I'm maybe a quarter of the way up the mountain, and already the valley I came from seems like a gloomy lonely place I can't return to. But the rest of the mountain seems so much to climb sometimes - all I can do is think about the next step, the next little triumph....
Sometimes there's elation when I get to know another person who I'd never even thought of speaking to before, sometimes there's despair when I sit in a group unable to contribute anything and feeling an outsider.
I've just had to accept that it could be months or even longer before I can return to any sort of contentment, when my comfort zone has expanded to embrace the full range of normal human behaviour. Oh well...
I think I just need to get laid, actually...
For years I was untroubled by shyness - by convincing myself I was contented within my shrunken little world, that I didn't really need a lot of friends or any sort of intimacy, I could glide quite serenely through life.
But over the summer I caught the merest glimpse of what an intimate relationship could be like (long story, for another time...), and after that there was no going back - I had to climb up the long hard mountain path of change, so I could enjoy all the things that 'normal' people do..

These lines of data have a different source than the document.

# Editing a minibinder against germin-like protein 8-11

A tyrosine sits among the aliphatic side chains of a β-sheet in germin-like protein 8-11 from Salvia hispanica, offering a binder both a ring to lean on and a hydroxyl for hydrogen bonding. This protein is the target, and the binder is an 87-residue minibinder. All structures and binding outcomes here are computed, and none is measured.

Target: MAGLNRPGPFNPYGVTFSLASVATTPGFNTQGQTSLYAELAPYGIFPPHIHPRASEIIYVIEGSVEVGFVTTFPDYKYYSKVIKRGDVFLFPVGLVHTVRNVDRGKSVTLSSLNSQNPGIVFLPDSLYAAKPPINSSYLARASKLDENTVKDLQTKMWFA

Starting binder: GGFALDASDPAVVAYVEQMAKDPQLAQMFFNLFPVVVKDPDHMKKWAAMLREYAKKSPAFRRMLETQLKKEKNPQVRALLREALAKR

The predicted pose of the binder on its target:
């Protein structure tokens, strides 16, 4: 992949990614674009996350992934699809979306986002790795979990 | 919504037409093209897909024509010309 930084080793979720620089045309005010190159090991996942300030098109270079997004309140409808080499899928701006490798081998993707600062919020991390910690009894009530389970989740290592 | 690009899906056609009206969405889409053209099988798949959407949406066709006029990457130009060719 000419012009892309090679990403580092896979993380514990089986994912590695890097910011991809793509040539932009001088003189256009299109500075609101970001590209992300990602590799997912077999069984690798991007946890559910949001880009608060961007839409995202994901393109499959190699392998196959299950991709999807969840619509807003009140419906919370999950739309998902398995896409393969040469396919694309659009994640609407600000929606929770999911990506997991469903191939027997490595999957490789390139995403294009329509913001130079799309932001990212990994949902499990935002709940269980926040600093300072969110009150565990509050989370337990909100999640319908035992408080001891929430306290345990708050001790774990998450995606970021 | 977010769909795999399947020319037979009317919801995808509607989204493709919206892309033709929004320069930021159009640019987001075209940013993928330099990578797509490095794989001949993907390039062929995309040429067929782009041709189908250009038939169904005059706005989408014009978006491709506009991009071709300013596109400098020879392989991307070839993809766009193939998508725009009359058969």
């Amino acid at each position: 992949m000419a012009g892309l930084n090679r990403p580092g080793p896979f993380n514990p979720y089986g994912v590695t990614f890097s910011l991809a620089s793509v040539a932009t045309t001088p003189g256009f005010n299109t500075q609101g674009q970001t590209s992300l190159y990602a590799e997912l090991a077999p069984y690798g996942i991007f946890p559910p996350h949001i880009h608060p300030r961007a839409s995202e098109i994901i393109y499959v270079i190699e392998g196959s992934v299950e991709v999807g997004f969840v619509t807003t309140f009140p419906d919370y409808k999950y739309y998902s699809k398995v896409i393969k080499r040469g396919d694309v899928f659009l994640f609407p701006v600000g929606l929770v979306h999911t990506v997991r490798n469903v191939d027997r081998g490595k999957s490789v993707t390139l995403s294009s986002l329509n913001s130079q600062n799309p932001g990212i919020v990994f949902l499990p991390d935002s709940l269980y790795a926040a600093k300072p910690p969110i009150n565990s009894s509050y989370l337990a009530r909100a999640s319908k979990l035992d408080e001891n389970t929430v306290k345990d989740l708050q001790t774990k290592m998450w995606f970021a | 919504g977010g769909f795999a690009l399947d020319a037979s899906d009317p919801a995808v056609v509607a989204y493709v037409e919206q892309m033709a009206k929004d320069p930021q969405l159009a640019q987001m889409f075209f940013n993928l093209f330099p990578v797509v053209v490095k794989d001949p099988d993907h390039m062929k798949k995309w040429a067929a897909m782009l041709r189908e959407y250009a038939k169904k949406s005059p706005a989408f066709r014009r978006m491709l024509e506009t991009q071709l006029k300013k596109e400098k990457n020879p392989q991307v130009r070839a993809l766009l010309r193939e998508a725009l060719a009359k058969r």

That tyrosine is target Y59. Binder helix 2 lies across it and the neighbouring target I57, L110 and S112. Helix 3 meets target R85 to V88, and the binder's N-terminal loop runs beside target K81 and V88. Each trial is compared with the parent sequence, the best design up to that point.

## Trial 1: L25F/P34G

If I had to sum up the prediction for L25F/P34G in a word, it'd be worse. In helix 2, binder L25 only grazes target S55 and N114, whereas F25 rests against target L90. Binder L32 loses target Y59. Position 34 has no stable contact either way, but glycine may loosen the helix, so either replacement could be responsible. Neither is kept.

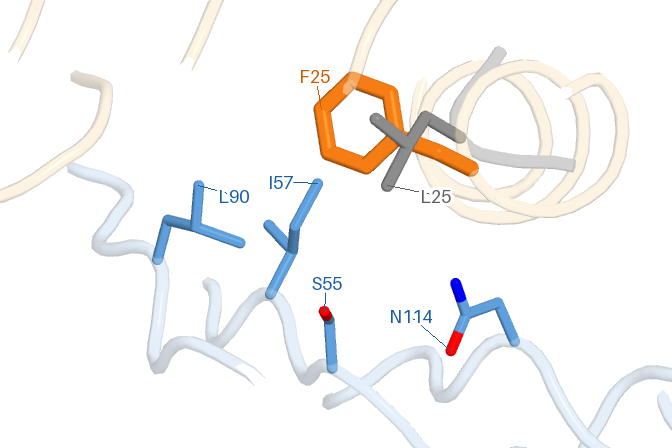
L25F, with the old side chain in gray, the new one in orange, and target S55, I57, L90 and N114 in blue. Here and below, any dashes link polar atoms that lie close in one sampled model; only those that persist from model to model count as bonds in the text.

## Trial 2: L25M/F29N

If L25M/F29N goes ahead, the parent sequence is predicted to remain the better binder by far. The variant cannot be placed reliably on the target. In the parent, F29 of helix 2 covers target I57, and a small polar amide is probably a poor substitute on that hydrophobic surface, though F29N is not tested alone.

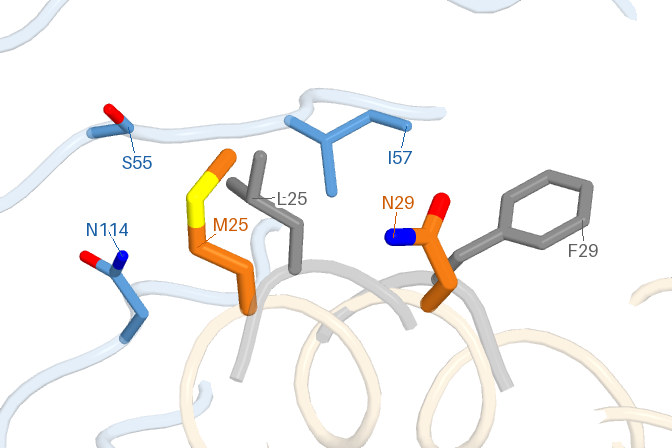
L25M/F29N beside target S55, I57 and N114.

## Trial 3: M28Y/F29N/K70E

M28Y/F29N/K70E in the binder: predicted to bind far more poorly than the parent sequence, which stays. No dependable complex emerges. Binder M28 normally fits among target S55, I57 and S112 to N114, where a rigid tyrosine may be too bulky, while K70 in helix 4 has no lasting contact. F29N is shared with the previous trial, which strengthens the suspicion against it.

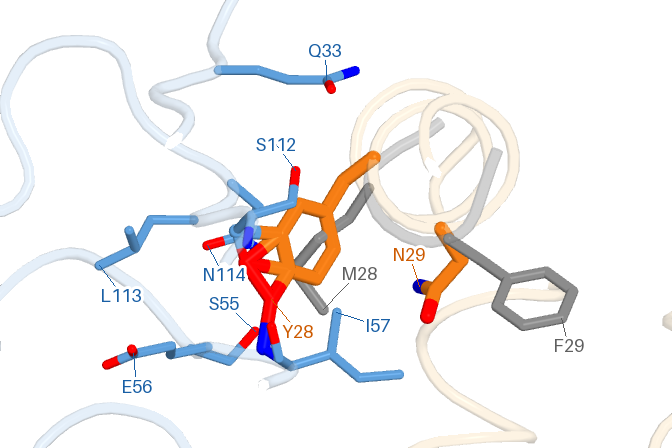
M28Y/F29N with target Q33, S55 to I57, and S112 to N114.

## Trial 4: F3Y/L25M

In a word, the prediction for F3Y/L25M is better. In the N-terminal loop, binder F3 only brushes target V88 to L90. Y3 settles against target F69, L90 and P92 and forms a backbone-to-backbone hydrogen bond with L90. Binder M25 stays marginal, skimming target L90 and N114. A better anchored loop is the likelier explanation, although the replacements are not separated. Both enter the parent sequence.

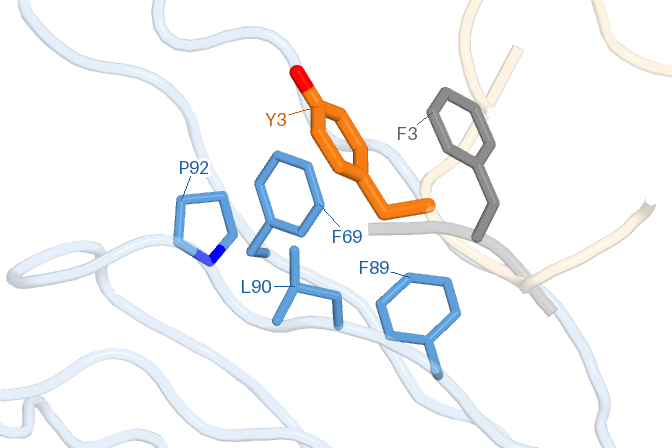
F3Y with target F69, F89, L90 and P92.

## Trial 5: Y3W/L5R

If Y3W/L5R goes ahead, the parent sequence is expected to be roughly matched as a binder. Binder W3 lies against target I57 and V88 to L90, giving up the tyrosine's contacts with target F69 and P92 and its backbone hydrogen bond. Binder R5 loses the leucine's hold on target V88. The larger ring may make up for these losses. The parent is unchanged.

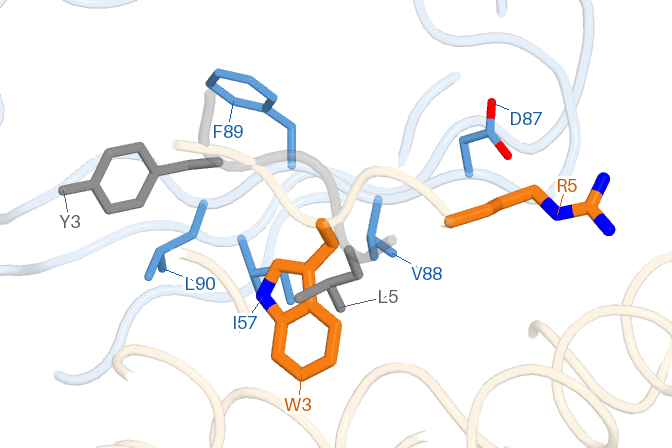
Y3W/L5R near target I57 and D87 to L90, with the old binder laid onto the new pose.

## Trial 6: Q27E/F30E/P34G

Nowadays my username seems more ironic by the day - most of all there's a seething discontent and impatience, and an anger at myself and my shyness for allowing myself to become so stunted.
I'm maybe a quarter of the way up the mountain, and already the valley I came from seems like a gloomy lonely place I can't return to. But the rest of the mountain seems so much to climb sometimes - all I can do is think about the next step, the next little triumph....
Sometimes there's elation when I get to know another person who I'd never even thought of speaking to before, sometimes there's despair when I sit in a group unable to contribute anything and feeling an outsider.
I've just had to accept that it could be months or even longer before I can return to any sort of contentment, when my comfort zone has expanded to embrace the full range of normal human behaviour. Oh well...
I think I just need to get laid, actually...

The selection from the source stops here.